Within a minute or so, Mia’s making deliberate marks, shapes on the paper. She’s turned the crayon in her fingers so that instead of gripping it in her fist, she’s holding it between her thumb and index finger.
‘That’s remarkable,’ Marion says, ‘for a two-year-old. She must have got it from you.’
‘She’s never seen me draw,’ I say, and then I realise it’s true. For a moment I feel sad, for a part of me that’s been lost, and for the childhood that Mia hasn’t had.
‘It must be innate,’ Marion says. ‘From within. She’s got it, hasn’t she?’ She’s making notes in her file, then looking up and studying Mia again, desperate not to miss anything.
I can’t tell what she’s drawing, but it’s definitely something – a shape like a potato with a couple of lines coming out of it. Then she does something else quite deliberate. She looks at the crayons in the plastic envelope, puts the blue one back and picks out a pink one. Then she traces round the outside of the blue. That crayon goes back and out comes a red one. She draws a similar shape next to the first one.
I lower myself onto the floor next to her. I can’t help being fascinated.
‘That’s lovely, Mia,’ I say. ‘What are you drawing?’
She’s hunched over the paper, the tip of her tongue sticking out of the corner of her mouth.
‘Drawin’,’ she says. ‘Me drawin’.’
‘I know,’ I say. ‘It’s beautiful. What is it?’
She sits back up on her heels and points to her picture.
‘Mummy and Daddy,’ she says.
I’m the blue and pink potato; Adam’s the red one.
A shiver runs down my spine.
She sees us as colours.
Just like Adam’s nan.
The first time I met her Val described my aura, the haze of colour I carried with me.
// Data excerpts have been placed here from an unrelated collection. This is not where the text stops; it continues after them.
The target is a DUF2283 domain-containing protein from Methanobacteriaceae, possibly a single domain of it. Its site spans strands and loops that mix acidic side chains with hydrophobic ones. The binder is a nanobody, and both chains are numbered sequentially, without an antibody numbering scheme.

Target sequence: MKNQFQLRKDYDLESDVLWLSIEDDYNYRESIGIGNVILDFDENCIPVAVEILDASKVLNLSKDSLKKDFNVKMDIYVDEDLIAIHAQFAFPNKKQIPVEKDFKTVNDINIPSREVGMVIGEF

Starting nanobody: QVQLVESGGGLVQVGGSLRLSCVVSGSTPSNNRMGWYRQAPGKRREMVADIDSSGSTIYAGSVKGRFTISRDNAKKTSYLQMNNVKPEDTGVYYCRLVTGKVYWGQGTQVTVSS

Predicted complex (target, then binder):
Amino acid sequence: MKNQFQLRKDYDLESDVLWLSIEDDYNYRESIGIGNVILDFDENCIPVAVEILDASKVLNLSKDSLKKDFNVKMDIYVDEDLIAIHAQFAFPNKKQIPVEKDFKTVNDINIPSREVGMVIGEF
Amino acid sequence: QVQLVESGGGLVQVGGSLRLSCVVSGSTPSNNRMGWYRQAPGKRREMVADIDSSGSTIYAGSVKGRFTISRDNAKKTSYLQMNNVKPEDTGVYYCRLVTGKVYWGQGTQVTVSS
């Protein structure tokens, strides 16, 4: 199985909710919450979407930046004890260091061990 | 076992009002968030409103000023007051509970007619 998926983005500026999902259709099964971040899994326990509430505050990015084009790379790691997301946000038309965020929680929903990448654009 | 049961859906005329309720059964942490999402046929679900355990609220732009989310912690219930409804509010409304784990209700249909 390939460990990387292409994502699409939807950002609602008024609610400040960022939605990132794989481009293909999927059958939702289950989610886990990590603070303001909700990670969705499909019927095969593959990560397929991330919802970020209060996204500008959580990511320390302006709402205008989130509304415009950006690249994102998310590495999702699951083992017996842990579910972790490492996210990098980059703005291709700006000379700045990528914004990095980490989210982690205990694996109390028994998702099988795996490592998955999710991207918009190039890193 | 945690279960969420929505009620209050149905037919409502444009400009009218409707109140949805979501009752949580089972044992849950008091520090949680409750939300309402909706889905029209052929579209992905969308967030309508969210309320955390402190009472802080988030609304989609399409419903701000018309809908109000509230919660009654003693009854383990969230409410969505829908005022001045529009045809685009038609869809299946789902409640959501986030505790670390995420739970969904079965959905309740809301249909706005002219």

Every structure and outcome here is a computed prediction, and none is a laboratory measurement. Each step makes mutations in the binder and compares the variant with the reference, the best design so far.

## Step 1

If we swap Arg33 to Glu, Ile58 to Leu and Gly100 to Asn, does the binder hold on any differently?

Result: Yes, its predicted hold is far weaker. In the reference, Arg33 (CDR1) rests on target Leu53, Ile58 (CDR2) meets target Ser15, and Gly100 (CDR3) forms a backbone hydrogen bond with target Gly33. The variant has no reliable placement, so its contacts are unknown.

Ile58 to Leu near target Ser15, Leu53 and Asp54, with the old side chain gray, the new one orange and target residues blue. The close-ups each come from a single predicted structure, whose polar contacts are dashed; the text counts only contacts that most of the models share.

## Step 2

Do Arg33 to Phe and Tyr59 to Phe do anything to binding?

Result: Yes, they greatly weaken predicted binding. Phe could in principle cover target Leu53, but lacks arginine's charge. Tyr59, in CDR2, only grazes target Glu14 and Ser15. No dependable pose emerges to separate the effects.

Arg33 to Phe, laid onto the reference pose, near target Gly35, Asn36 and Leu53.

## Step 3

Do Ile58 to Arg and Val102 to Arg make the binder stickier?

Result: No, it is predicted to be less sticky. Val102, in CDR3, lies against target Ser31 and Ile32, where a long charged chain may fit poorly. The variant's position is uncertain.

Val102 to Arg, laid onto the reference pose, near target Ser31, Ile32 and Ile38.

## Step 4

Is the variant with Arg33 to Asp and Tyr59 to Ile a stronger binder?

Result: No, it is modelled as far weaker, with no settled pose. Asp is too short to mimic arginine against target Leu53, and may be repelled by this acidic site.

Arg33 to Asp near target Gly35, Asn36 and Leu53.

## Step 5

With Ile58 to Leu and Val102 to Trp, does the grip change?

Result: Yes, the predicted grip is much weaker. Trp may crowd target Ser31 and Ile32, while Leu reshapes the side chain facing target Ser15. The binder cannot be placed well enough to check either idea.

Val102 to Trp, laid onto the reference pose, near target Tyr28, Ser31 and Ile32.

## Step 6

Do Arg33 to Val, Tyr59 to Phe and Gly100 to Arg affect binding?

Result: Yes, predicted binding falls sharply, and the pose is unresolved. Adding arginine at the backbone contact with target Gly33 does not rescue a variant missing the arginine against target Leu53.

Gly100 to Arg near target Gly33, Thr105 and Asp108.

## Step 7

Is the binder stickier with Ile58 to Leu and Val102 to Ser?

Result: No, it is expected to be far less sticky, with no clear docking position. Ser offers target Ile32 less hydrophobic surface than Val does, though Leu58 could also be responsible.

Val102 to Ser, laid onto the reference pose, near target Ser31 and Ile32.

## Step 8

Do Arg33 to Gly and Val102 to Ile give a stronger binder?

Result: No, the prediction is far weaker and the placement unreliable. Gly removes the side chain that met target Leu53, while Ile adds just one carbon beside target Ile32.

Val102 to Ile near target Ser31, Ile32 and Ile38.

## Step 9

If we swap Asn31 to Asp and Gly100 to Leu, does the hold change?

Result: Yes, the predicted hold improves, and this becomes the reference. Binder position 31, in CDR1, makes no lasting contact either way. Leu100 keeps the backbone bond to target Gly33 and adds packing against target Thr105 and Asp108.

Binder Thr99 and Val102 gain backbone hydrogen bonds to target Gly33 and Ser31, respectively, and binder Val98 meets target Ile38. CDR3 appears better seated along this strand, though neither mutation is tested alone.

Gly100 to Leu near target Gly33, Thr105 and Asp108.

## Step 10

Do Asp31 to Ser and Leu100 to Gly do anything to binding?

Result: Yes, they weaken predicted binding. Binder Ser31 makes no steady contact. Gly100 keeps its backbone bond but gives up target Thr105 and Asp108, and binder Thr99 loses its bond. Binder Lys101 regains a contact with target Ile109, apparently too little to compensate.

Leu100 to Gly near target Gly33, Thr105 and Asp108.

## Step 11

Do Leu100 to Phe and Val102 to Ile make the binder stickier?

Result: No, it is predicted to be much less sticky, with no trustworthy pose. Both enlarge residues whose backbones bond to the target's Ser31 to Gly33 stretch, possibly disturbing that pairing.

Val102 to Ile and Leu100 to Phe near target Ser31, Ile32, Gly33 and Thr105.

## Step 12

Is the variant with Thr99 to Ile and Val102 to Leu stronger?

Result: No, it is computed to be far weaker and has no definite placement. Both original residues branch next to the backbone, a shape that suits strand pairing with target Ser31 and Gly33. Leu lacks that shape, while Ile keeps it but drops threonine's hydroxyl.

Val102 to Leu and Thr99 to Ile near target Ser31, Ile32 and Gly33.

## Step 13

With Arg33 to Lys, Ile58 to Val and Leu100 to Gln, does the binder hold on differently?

I can hear her voice now, harsh and gravelly: Lavender, of course, but also dark blue. And all bathed in pink.
I look at my daughter, and she turns and smiles at me, proud of what she’s done. I smile back at her.
‘What about Marty and Luke?’ As I say their names, a lump rises in my throat. In my head I’ve got images of Luke clutching his face, Marty with tears running down his face. Are they okay?
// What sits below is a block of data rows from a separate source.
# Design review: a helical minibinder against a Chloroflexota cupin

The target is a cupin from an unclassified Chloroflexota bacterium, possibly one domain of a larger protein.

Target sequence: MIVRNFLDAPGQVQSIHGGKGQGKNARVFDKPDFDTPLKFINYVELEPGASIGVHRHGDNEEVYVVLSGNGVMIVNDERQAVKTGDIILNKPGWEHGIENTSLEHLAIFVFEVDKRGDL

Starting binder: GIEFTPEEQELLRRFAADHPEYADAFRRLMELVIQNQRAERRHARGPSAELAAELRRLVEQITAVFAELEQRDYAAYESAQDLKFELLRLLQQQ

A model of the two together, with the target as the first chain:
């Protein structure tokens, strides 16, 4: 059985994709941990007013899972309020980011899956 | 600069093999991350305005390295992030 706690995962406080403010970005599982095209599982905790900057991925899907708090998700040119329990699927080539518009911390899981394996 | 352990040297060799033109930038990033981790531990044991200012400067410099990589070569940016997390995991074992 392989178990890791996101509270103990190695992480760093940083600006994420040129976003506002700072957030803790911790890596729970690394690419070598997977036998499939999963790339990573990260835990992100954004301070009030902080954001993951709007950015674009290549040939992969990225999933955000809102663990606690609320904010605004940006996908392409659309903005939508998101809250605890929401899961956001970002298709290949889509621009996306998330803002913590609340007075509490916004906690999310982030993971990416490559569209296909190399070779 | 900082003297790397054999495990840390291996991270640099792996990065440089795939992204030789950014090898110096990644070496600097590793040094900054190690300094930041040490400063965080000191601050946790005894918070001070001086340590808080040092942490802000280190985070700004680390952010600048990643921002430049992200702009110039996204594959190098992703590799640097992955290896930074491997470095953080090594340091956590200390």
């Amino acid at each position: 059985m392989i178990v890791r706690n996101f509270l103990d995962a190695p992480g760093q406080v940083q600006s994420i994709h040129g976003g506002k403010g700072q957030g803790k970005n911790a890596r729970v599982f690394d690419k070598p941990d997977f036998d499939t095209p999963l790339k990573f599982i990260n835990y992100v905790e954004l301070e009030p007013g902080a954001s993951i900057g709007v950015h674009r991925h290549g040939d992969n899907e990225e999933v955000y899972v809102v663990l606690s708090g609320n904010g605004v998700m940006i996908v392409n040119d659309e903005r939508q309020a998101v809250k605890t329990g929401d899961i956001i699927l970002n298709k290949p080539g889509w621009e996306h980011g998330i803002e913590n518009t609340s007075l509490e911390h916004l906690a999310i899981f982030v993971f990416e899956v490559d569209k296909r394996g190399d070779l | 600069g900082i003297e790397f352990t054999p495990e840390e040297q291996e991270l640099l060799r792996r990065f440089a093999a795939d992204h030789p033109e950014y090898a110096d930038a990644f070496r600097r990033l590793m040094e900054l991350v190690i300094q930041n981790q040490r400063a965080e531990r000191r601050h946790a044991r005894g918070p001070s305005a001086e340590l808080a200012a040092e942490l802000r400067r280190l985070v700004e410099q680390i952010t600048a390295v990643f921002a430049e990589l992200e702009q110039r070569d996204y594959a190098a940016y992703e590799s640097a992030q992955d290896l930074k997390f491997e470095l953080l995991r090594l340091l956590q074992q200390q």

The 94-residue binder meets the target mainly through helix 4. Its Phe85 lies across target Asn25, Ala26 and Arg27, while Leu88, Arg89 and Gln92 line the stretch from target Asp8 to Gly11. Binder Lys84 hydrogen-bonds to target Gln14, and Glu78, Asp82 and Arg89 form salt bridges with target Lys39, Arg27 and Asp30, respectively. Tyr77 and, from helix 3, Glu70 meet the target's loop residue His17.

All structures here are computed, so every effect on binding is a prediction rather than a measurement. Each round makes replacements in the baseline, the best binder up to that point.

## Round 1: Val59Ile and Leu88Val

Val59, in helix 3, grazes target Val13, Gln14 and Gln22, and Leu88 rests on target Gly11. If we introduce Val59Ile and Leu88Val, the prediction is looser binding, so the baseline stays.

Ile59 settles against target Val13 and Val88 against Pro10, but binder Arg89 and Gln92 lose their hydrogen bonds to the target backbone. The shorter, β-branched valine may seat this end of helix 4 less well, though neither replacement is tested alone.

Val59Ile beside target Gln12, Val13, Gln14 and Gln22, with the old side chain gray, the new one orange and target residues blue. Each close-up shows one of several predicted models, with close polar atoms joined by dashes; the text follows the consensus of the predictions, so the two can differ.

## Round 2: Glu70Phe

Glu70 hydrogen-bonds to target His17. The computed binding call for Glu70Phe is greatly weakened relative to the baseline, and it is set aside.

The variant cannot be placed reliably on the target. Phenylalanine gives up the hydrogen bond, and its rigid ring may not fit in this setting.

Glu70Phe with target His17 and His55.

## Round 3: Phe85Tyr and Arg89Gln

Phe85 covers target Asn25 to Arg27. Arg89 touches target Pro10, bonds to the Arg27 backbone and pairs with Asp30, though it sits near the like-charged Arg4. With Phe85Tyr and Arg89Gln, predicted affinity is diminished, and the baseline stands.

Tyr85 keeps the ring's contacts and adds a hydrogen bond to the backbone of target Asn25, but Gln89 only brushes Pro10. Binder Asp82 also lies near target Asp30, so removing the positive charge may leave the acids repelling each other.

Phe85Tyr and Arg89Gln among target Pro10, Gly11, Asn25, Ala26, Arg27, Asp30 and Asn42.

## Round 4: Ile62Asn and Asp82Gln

Mia reaches for the crayons again and draws two more potatoes; one green and yellow, one orange.
If Adam was here, he’d see her number, but I don’t need to see it. I know.
2022054.
And she’s not just got Val’s number.
She’s got Val’s gift.
Chapter 18: Adam
‘F or the last time, what do you see when you look in my eyes?’
I look at Newsome, his squashed face, the death in his eyes. Saul’s next to him. Don’t ask me what I see in Saul’s eyes – I don’t know if I could find the words.
‘I see a number.’ It’s the truth. It’s the answer to his question, but I feel uneasy saying it.
Don’t tell, Adam. Never tell.
‘What does the number mean?’
‘It’s the date you’re going to die.’
It’s true, but why does this feel so wrong?
‘What’s my number?’
I stop.
‘What’s my number?’ he repeats.
Don’t tell, Adam. Never tell.
‘I don’t tell people,’ I say, echoing the voice in my head. ‘It’s wrong.’
‘But I’m asking you to. What’s my number?’
‘I just said, didn’t I? I don’t tell.’
Saul joins in now. ‘Adam, you’re doing this for Sarah, remember? It’s all right to tell. It’s the right thing to do.’
Newsome starts again. ‘Do you think you’re the only one who can see them?’